The historical society was quieter than usual when she arrived — not that it was ever loud to begin with. Elara pushed open the door, the bell chiming softly. Rowan looked up from his desk, and something in his expression shifted the moment he saw her. Not surprising, exactly — more like he’d been expecting her.
“I’ve been digging,” he said, gesturing to a small pile of folders beside him. “You were right to be curious. I think we’ve found our James.”
Elara sat down, leaning forward. “Who is he?”
“James Whitmore,” Rowan said, opening one of the files. “Born 1928. Local mechanic. Lived on Birch Avenue. Never married, no children. Died in 1981.”
“Whitmore…” she repeated. “That name was in the yearbook.”
Rowan nodded. “He graduated a few years ahead of your grandmother. He was quiet, kept to himself. But here’s the interesting part — he rented a house two blocks from your grandmother’s family home for nearly fifteen years.”
Elara's fingers gripped the edge of the desk. “They were neighbors?”
“Possibly more than that,” Rowan said. He pulled out a faded newspaper clipping. “This is from 1956. Mentions a minor fire in a backyard — a shed behind Rose Bennett’s house caught flame. James Whitmore was listed as the one who helped put it out.”
Elara stared at the clipping. A strange feeling stirred in her chest — a kind of grief that didn’t belong to her but weighed heavy all the same.
“He saved her home,” she murmured.
“Or maybe just the shed,” Rowan said, though his tone was softer now. “Still… I think there was something between them. Something unspoken.”

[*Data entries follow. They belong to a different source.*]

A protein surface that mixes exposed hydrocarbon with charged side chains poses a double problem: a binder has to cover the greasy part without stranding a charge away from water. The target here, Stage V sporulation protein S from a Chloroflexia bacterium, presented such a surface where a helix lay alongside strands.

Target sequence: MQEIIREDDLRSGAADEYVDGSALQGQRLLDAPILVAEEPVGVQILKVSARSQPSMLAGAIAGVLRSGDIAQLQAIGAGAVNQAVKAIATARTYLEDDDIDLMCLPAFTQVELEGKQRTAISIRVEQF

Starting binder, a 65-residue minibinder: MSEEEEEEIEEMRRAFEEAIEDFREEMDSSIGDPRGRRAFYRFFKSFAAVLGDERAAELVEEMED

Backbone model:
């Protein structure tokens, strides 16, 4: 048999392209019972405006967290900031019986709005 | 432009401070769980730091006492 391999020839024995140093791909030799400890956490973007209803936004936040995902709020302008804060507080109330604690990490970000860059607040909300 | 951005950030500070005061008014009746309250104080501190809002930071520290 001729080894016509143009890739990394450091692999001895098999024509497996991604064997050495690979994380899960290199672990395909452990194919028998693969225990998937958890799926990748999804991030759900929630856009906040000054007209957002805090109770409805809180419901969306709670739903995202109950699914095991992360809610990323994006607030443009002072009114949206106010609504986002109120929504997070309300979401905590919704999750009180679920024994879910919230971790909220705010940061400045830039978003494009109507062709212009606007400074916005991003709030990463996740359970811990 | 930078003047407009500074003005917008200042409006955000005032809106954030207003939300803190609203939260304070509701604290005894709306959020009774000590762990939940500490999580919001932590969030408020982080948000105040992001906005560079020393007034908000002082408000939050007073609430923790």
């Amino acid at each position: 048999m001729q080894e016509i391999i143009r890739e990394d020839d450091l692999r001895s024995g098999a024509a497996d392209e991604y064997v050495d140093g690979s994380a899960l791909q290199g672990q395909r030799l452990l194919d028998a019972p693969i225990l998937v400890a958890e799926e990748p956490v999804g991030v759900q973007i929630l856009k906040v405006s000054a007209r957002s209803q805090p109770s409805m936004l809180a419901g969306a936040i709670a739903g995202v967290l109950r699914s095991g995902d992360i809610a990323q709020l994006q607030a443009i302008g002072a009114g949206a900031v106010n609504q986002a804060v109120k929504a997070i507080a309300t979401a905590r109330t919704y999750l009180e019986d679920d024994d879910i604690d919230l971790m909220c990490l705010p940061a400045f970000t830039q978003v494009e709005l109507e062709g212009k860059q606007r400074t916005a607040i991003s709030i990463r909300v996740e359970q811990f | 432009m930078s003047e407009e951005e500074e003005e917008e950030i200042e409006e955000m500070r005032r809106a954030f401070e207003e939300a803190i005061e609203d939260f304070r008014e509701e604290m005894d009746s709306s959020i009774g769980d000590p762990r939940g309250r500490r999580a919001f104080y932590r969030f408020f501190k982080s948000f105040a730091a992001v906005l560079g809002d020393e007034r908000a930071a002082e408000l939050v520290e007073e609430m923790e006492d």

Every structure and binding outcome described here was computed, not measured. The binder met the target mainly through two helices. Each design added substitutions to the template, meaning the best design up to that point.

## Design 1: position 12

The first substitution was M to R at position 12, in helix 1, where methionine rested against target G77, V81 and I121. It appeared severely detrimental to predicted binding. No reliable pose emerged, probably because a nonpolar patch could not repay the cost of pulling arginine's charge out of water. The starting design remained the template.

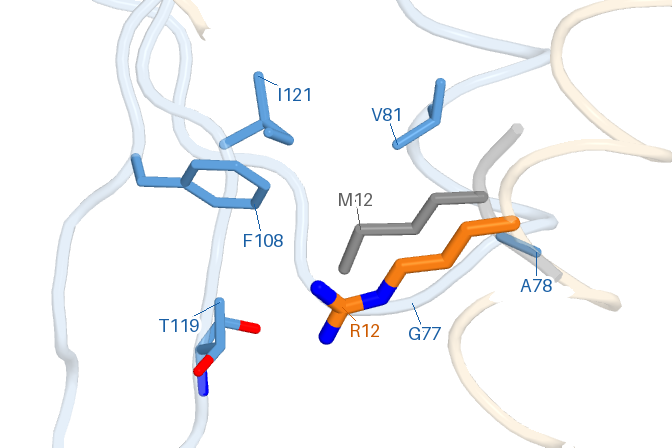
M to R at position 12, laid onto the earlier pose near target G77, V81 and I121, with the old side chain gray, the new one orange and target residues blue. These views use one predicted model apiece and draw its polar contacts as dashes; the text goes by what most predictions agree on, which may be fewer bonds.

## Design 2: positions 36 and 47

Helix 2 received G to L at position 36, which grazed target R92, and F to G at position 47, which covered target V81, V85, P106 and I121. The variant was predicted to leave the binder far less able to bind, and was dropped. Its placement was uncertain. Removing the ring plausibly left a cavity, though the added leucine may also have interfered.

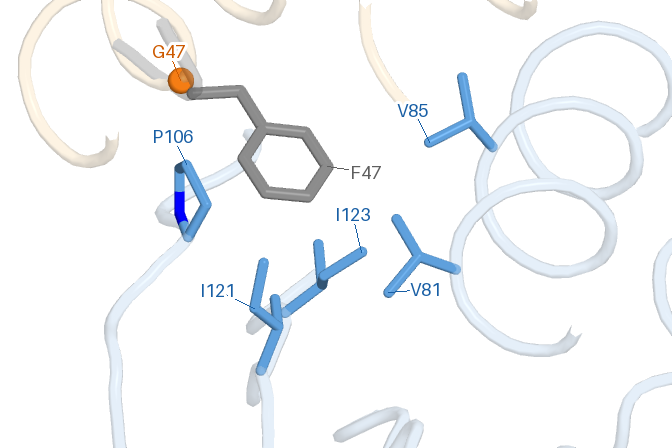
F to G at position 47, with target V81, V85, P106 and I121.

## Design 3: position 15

Elara reached into her tote bag and pulled out the locket. “I found this in my grandmother’s attic. Do you think that’s him?”
Rowan took the locket carefully and studied the photograph. His brows furrowed.
“That could be James,” he said. “The resemblance matches his driver’s license photo. Where’d you find this?”
“In a keepsake box. There was also a note. In her handwriting.” She hesitated. “It said… ‘If I had one more chance, I would have told him.’”
Rowan leaned back, thoughtful. “She was Marigold.”
Elara nodded slowly. “She had to be.”
For a while, neither of them spoke. The air was filled with quiet reverence, like standing in a church long after the sermon ends.
“I keep thinking about those letters,” Elara said. “All that love… just left unsaid. Hidden.”
“Some people are good at silence,” Rowan replied. “They think it protects them.”
Elara looked at him. There was something in his eyes — a flicker of understanding that went deeper than history.
“You sound like you know that feeling,” she said.
He offered a small, wry smile. “Let’s just say I’ve left a few things unsaid myself.”
Their eyes met — and held — longer than either of them meant to. There was something there. Not just attraction, but the kind of recognition that startles you. Like hearing your favorite song played by someone else when you thought you were the only one who knew the tune.
Elara cleared her throat. “So, what now?”
“I keep digging,” Rowan said. “And you… maybe keep reading. There might be more to her story. More to him.”
“I want to know all of it,” she said softly. “Even the hard parts.”
Rowan nodded. “That’s how you honor it.”
As Elara stood to leave, Rowan reached for the locket and handed it back to her. Their fingers brushed.
He didn’t pull away.
“Thank you,” she said, voice just above a whisper.
“Don’t thank me yet,” he replied. “We’ve only just started.”